Through a strange combination of events, Gumede and Martin Luthuli befriended Dinuzulu kaCetshwayo, the young Zulu king. As an iNduna (headman) he became intimately involved in the land struggles of Dinuzulu. He personally witnessed the attempts of the Boers to secure parts of Zululand for farming. House of Records, London, Lloyd George papers, Series F?Box 227/Folder 2, Gumede to the Right Honourable Lloyd George, 1 December 1919. Before the British annexation of Zululand, Gumede departed for Bergville when he turned to farming. In 1893 he toured England as a member of the Zulu Choir, founded by Saul Msane and the Reverend William August Illing, a German-trained Lutheran missionary who after 1869 renounced his Lutheran faith and became a convert of the Anglican Church. The Zulu Choir experienced blatant racial prejudice in England.
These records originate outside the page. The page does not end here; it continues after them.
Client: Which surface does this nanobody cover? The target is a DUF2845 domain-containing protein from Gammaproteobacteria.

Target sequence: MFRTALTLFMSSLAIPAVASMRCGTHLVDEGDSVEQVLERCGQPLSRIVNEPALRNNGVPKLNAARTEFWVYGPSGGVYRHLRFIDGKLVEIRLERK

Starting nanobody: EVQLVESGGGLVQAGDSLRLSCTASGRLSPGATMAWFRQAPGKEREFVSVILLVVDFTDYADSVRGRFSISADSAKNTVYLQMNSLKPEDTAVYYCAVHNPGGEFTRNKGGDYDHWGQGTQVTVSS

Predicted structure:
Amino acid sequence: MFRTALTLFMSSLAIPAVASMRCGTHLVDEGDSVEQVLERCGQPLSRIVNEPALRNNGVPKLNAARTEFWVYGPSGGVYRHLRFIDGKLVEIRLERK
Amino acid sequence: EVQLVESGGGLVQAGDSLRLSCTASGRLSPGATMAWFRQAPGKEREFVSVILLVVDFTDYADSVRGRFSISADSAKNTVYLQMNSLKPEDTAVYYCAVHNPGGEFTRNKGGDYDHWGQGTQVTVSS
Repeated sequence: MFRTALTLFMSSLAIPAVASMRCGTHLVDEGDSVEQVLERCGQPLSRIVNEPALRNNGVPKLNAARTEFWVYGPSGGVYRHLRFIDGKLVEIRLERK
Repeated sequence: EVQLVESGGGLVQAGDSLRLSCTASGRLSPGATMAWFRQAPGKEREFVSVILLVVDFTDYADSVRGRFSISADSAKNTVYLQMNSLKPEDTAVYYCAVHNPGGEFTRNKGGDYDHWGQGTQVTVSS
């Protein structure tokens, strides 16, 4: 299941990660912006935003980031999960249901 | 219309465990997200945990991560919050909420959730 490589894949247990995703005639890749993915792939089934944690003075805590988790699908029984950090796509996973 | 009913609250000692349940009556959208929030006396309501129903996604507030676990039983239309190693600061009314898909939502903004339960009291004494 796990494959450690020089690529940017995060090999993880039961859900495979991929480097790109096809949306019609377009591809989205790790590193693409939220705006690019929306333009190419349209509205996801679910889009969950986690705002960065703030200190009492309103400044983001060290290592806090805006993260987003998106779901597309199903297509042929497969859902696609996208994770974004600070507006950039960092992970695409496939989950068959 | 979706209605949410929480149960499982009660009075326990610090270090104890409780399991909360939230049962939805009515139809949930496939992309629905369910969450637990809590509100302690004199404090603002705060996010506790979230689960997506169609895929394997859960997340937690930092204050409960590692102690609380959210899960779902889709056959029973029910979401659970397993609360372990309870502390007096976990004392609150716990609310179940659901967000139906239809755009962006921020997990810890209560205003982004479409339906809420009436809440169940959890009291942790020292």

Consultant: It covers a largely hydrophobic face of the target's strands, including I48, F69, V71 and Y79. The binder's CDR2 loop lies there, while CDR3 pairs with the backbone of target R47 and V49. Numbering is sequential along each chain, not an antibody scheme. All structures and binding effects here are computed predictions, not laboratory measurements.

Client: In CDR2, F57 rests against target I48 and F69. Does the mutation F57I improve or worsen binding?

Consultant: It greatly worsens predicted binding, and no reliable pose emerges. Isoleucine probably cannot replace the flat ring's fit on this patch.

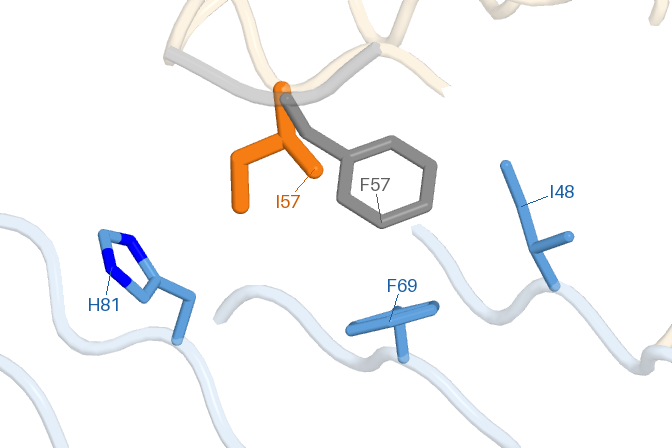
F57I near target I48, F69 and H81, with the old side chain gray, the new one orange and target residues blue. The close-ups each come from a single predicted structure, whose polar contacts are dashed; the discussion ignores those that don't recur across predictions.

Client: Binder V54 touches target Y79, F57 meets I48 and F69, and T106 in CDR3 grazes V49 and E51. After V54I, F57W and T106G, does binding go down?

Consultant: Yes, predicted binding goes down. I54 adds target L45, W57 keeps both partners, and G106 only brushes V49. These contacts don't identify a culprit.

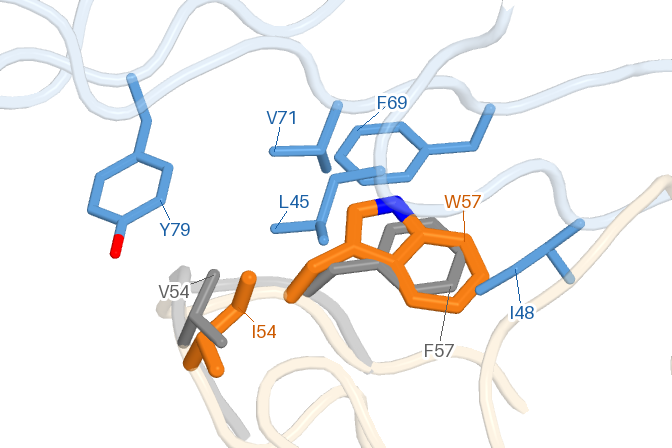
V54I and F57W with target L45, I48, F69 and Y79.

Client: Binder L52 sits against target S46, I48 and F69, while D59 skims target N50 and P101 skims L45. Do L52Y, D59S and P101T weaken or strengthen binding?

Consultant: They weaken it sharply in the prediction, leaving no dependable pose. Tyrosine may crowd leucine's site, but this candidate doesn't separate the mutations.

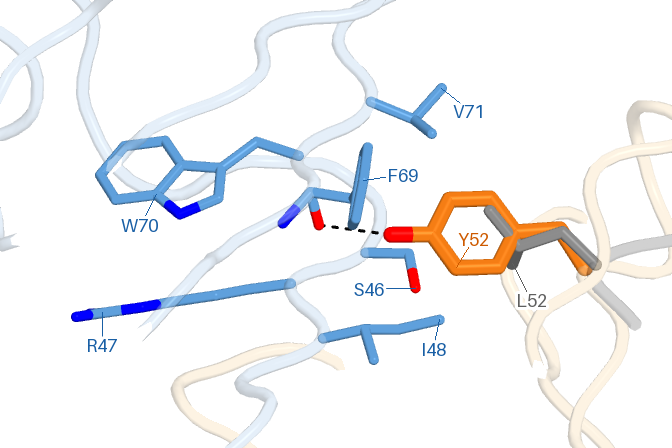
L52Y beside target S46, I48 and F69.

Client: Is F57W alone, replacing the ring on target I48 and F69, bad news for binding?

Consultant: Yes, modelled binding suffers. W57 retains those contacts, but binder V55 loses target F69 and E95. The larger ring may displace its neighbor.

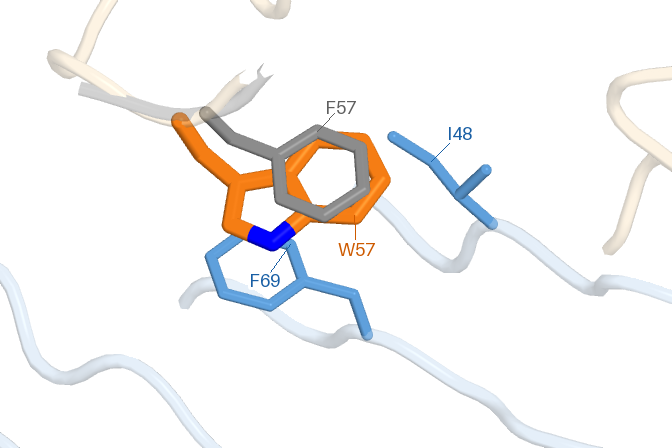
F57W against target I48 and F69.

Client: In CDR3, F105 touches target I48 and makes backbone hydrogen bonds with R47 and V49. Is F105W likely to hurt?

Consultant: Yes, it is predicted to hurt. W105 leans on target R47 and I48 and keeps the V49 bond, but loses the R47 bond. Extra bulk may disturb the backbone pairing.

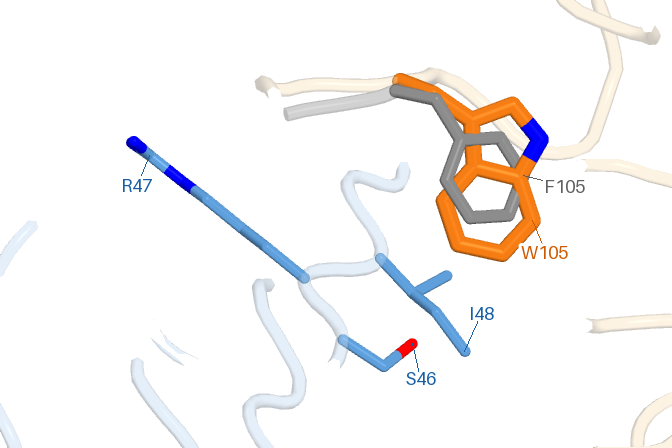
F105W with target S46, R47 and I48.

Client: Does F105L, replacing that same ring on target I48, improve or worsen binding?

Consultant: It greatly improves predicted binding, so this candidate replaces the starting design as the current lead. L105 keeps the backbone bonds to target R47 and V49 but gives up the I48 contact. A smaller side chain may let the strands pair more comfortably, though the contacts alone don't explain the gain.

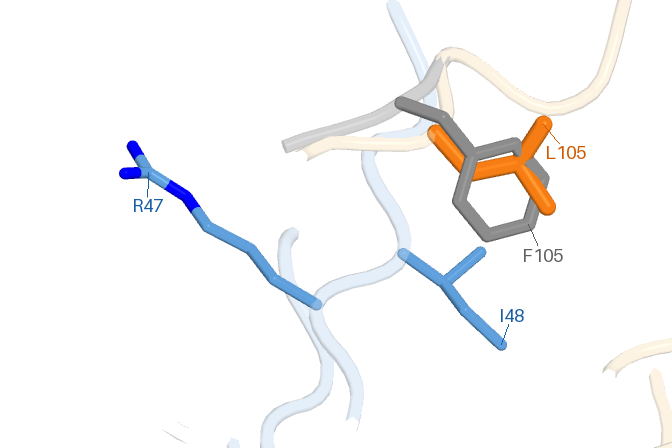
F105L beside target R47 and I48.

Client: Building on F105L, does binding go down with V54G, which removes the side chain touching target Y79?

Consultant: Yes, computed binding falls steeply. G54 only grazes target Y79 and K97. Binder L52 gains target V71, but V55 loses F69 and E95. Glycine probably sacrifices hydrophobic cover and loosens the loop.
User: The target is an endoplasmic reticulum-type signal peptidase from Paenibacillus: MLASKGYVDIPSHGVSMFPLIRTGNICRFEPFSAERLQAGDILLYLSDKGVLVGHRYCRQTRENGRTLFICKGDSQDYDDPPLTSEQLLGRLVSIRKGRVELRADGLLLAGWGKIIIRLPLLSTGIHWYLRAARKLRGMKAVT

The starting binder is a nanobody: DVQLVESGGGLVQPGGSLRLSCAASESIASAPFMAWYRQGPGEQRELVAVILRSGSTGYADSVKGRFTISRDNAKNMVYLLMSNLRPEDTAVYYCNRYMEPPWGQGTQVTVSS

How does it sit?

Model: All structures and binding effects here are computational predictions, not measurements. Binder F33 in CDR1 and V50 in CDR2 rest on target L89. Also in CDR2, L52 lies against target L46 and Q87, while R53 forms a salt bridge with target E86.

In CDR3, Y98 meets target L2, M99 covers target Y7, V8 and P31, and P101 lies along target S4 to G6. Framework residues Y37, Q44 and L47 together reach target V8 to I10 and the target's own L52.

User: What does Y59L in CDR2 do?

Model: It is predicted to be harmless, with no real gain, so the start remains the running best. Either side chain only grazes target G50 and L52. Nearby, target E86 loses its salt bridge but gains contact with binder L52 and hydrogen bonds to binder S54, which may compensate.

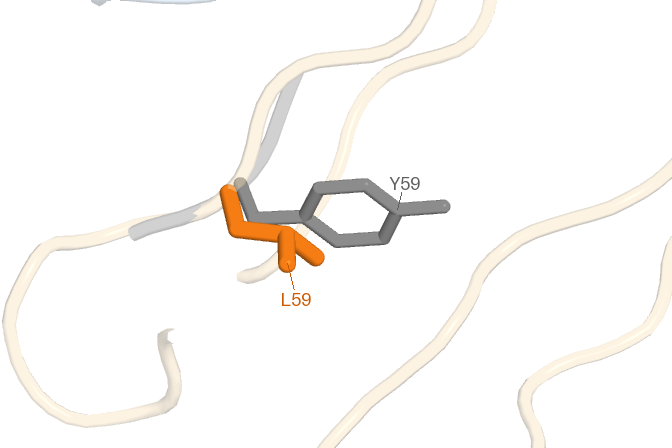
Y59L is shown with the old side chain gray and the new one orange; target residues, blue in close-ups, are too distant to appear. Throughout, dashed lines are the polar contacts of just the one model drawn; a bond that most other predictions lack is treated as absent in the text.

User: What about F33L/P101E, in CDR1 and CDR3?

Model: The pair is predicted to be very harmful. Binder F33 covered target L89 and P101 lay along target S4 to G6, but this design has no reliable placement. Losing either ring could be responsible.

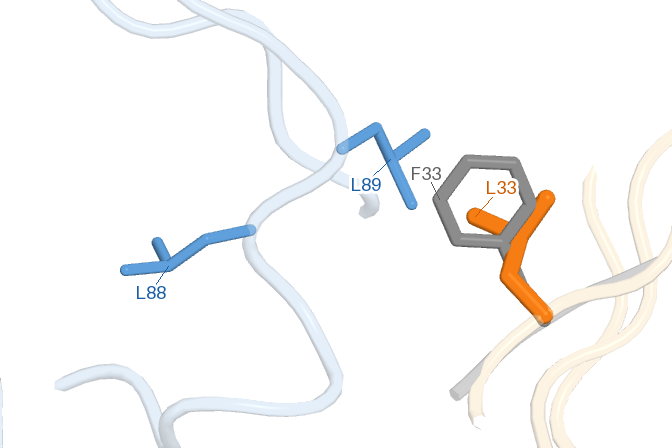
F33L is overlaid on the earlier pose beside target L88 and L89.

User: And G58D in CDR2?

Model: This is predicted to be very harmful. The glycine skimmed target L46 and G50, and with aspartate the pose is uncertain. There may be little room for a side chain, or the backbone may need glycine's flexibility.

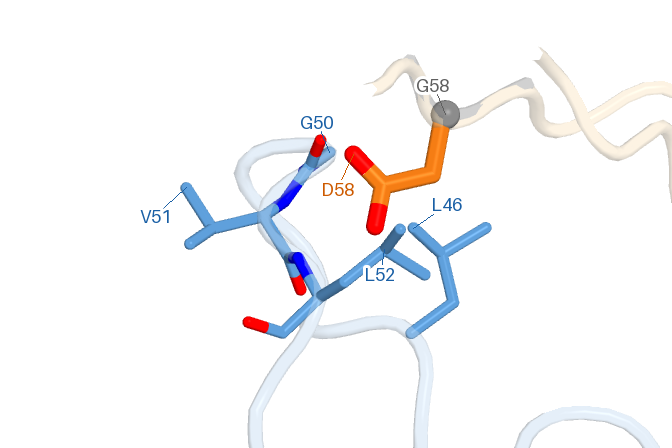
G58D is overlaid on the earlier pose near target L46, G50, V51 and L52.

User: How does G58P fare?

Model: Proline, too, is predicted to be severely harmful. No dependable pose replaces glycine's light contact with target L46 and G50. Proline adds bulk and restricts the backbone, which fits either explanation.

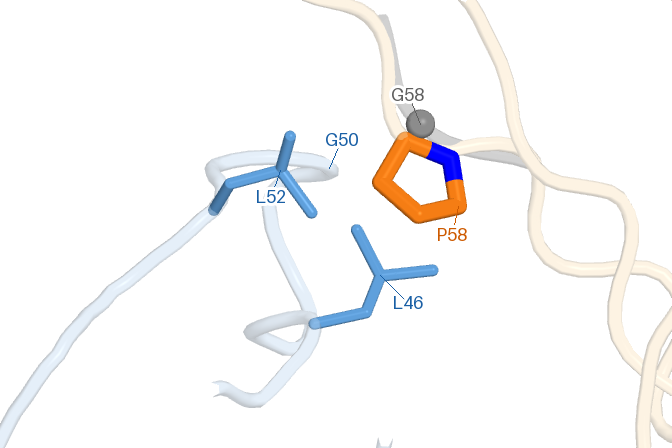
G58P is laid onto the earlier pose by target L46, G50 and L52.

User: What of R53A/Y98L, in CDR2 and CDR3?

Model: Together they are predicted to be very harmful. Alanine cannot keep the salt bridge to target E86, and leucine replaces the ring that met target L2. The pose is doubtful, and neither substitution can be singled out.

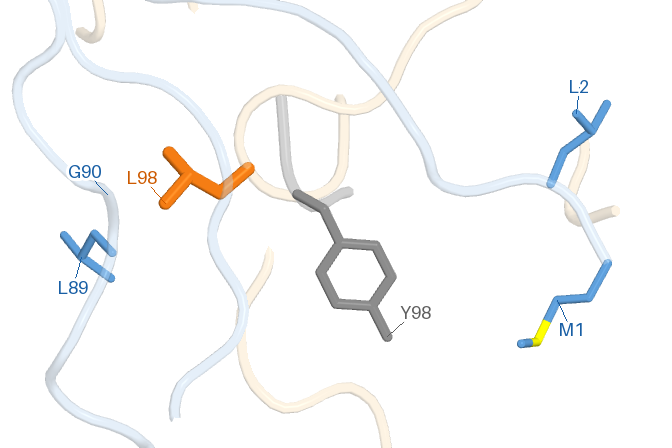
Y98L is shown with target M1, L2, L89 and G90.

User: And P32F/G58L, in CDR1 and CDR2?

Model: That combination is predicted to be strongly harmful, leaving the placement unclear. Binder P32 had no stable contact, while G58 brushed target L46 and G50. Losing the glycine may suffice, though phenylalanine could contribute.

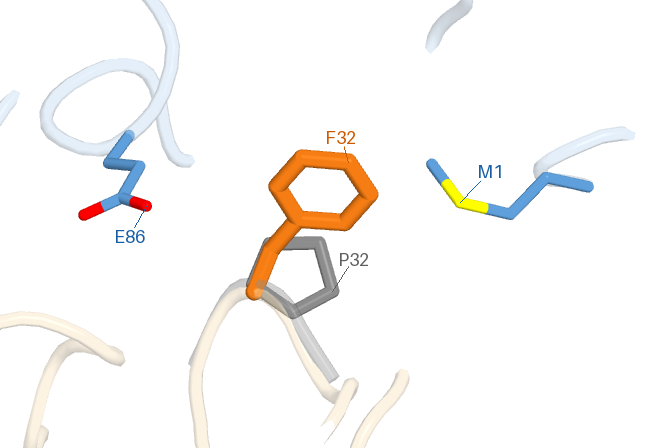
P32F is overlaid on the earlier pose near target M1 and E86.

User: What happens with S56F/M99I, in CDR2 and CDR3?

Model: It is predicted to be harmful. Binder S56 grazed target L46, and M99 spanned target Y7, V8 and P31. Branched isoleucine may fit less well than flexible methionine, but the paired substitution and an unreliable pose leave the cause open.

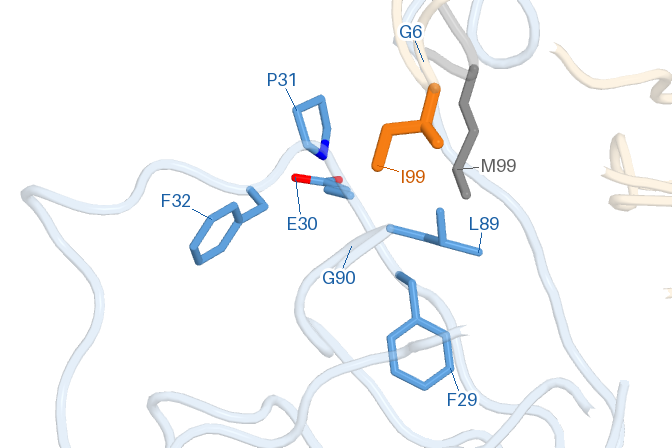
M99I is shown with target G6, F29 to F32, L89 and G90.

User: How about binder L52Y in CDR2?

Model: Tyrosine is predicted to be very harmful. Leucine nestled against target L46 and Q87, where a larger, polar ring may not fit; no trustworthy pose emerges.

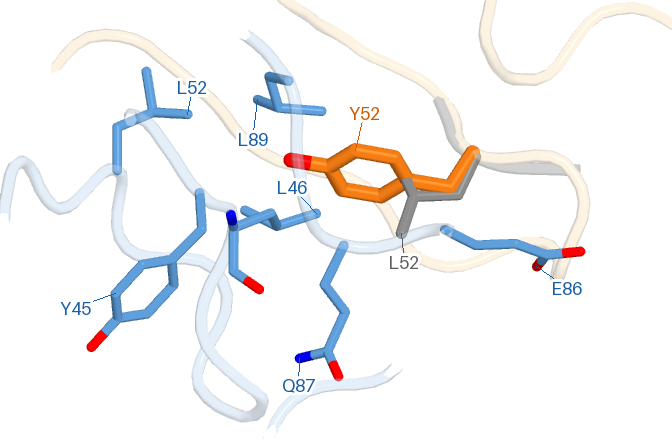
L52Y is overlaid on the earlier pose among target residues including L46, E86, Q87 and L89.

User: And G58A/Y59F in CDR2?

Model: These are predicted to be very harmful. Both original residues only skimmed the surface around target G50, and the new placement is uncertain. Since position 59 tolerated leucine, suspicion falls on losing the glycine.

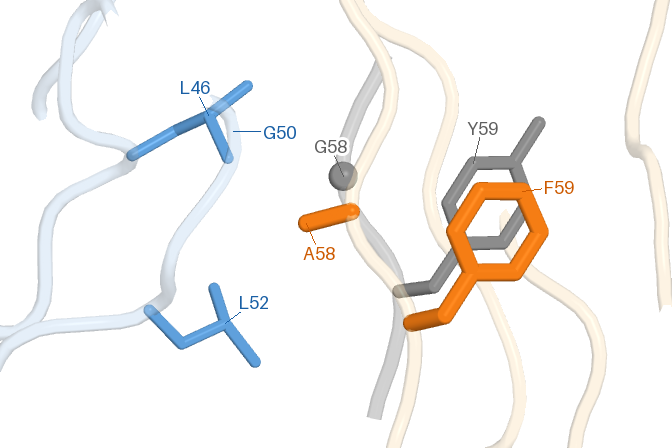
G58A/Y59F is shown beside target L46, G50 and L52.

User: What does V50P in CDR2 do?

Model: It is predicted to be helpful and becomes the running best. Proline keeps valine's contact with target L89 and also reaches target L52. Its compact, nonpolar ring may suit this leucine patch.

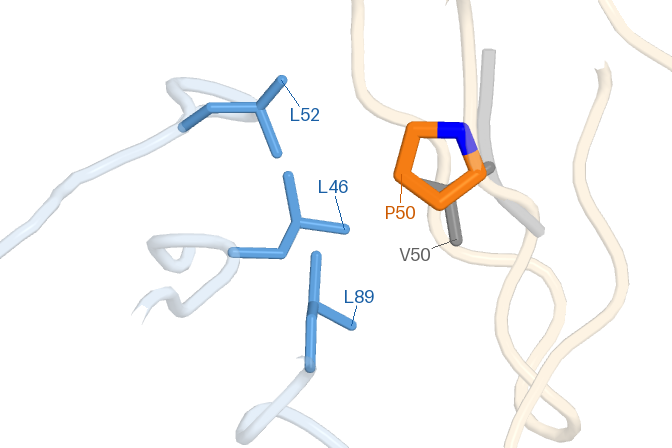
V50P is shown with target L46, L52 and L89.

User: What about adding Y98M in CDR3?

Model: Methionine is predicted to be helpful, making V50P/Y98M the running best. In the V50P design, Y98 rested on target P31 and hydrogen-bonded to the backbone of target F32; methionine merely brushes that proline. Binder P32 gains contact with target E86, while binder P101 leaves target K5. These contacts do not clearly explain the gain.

He was a founding member of two important African organisations in colonial Natal, Funamalungelo and the Natal Native Congress, although he did not attend the inaugural meeting of the Natal Native Congress in June 1900. He was serving as head of the Sotho Scouts during the Anglo Boer War of 1899–1902. His testimony before the South African Native Affairs, the so-called Lagden Commission of 1904 revealed his admiration of Zulu culture. In 1906 Gumede was one of the delegates, together with Kgosi Lesesa Tenki Tsotetsi of Batlokwa and Kgosi Moloi of Makgolokwe to England to protest against the Batlokwa and the Makgolokwe people losing their ancestral lands in the former Boer republics.Gumede was also the one who interpreted English and Sesotho to the governor as he was highly trusted by Makgolokwe and Batlokwa even though they did not get what they expected. Makgolokwe and Batlokwa not only lost 7,000 cattle but also lost £2,000, which was the cost for the case over their land. In England, a Trinidadian-born barrister, Henry Sylvester Williams, had undertaken care of the delegates. The other person noted as having the Tlokwa's interests placed in his hands was Dr. Evans Darby, the secretary of the League of Universal Brotherhood (LUB) South Africa 12 January 1907, p. 122. On his return with the Tlokwa and Kgolokwe chiefs to South Africa on 13 May 1907, Josiah was arrested for having left the country without obtaining the necessary permission. The report of this by Reuters was carried in the Manchester Guardian and The Times (p. 5) on 5 May.

Gumede's political consciousness had reached new heights before the establishment of the white Union of South Africa. Aware of the excitement among whites before the opening session of the South African National Convention, Gumede raised concerns about the position of Africans under Union. Gumede was a founding member of the South African Native National Congress in January 1912. In 1913 he voiced his criticism of the historic Native Land Act, which effectively limited Africans' access to only 7% of the country. In 1927, he was chosen as president of the ANC and served for three years. He was a delegate to the League against Imperialism in Brussels. Having become sympathetic to Communists after a visit to the Soviet Union, Gumede was ousted from the ANC in 1930.